## Requirement
Determine how many lines of the material hold the string "Halorubrum" and reply with only that number.

## Extracted records
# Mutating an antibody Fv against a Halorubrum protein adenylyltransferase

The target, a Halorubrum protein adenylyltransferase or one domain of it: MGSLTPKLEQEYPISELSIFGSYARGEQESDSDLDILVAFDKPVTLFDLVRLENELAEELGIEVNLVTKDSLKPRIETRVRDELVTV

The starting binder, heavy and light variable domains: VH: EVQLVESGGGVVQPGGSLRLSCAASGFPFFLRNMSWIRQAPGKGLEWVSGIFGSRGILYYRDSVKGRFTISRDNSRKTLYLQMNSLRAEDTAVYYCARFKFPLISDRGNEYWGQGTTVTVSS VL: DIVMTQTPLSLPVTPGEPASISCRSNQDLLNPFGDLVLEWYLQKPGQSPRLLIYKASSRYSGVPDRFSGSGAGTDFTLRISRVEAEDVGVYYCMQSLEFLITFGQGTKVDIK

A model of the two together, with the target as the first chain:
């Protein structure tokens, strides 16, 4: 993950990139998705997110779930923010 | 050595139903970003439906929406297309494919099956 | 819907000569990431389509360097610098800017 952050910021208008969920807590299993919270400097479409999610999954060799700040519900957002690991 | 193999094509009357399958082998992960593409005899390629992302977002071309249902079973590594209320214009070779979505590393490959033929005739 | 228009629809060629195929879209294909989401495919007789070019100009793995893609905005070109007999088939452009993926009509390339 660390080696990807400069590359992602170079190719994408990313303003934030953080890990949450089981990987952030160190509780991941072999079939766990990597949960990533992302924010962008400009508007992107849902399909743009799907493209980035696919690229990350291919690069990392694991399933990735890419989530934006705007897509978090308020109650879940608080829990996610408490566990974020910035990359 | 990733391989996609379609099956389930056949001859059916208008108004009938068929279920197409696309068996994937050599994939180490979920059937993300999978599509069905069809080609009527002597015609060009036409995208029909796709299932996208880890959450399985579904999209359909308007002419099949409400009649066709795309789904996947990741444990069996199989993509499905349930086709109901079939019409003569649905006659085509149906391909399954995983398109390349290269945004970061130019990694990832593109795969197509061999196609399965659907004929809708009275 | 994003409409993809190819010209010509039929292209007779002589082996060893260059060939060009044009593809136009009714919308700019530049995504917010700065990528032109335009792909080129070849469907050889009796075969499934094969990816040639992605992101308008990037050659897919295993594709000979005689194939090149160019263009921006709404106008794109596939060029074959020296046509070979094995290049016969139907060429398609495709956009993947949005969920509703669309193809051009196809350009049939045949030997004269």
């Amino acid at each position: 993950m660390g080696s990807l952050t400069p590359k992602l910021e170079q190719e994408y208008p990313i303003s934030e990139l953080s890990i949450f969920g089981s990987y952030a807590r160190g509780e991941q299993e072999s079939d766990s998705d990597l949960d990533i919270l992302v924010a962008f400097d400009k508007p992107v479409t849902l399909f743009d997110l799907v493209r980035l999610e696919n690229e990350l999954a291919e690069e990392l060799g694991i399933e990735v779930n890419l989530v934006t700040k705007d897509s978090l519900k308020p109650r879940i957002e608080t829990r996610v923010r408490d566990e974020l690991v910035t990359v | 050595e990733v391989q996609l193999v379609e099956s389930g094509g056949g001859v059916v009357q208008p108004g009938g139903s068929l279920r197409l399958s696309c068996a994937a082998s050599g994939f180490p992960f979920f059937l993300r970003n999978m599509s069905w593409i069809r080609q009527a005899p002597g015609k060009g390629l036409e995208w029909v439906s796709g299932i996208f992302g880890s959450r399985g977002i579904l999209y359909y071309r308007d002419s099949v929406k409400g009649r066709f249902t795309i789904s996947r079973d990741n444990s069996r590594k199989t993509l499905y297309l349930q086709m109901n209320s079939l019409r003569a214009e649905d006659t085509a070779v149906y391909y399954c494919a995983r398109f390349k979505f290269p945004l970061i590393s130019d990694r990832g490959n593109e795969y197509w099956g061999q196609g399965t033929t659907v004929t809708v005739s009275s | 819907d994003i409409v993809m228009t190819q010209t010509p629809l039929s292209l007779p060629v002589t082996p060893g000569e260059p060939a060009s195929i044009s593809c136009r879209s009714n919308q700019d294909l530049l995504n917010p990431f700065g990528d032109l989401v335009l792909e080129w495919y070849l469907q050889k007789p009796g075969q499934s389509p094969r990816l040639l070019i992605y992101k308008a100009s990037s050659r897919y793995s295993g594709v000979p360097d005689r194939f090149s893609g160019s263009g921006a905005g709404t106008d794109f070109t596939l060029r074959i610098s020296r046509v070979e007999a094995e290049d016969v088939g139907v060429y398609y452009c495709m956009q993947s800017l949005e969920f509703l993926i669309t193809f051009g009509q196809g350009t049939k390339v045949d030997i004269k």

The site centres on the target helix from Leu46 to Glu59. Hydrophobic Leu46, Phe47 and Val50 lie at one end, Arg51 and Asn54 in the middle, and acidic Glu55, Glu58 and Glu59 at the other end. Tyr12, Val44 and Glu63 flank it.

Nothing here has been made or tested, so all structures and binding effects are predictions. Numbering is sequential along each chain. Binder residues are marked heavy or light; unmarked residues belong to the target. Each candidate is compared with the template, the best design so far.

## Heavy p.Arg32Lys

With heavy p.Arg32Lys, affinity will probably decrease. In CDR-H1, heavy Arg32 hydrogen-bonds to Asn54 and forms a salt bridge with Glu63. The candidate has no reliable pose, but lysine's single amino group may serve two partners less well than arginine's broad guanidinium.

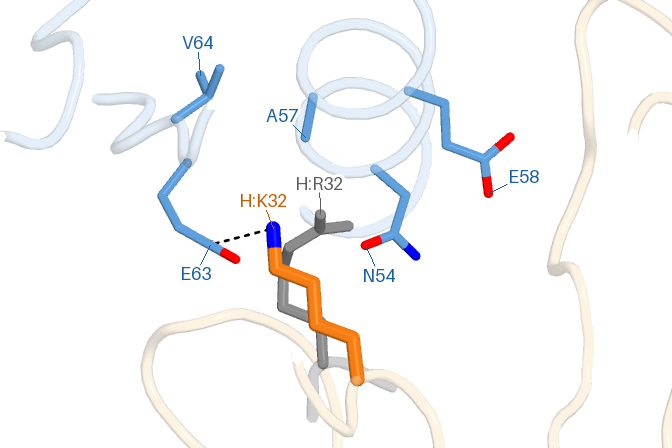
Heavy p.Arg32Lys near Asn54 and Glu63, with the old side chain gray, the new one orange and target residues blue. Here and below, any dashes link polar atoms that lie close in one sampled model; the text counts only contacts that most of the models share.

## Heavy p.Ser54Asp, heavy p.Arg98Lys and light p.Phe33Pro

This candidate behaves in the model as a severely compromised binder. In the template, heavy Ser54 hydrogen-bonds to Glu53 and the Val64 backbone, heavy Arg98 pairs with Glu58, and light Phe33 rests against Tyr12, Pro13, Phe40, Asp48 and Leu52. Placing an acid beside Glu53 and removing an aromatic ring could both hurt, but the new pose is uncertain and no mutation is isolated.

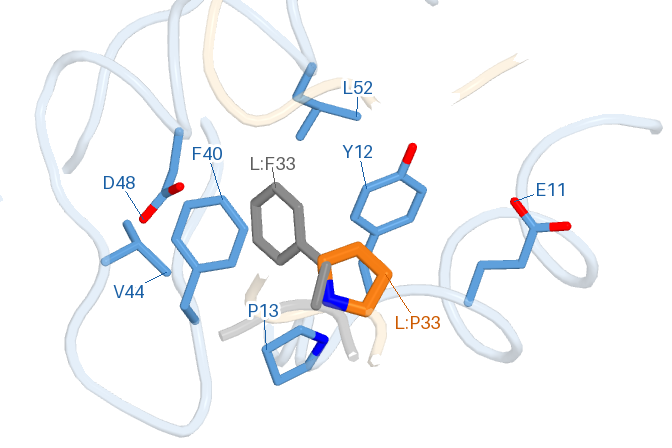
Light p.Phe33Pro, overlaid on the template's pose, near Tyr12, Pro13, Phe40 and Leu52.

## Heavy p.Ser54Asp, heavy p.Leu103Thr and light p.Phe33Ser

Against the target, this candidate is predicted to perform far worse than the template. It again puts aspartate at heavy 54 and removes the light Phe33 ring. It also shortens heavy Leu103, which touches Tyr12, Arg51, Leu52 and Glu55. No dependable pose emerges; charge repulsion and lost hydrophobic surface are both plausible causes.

## Expected answer
2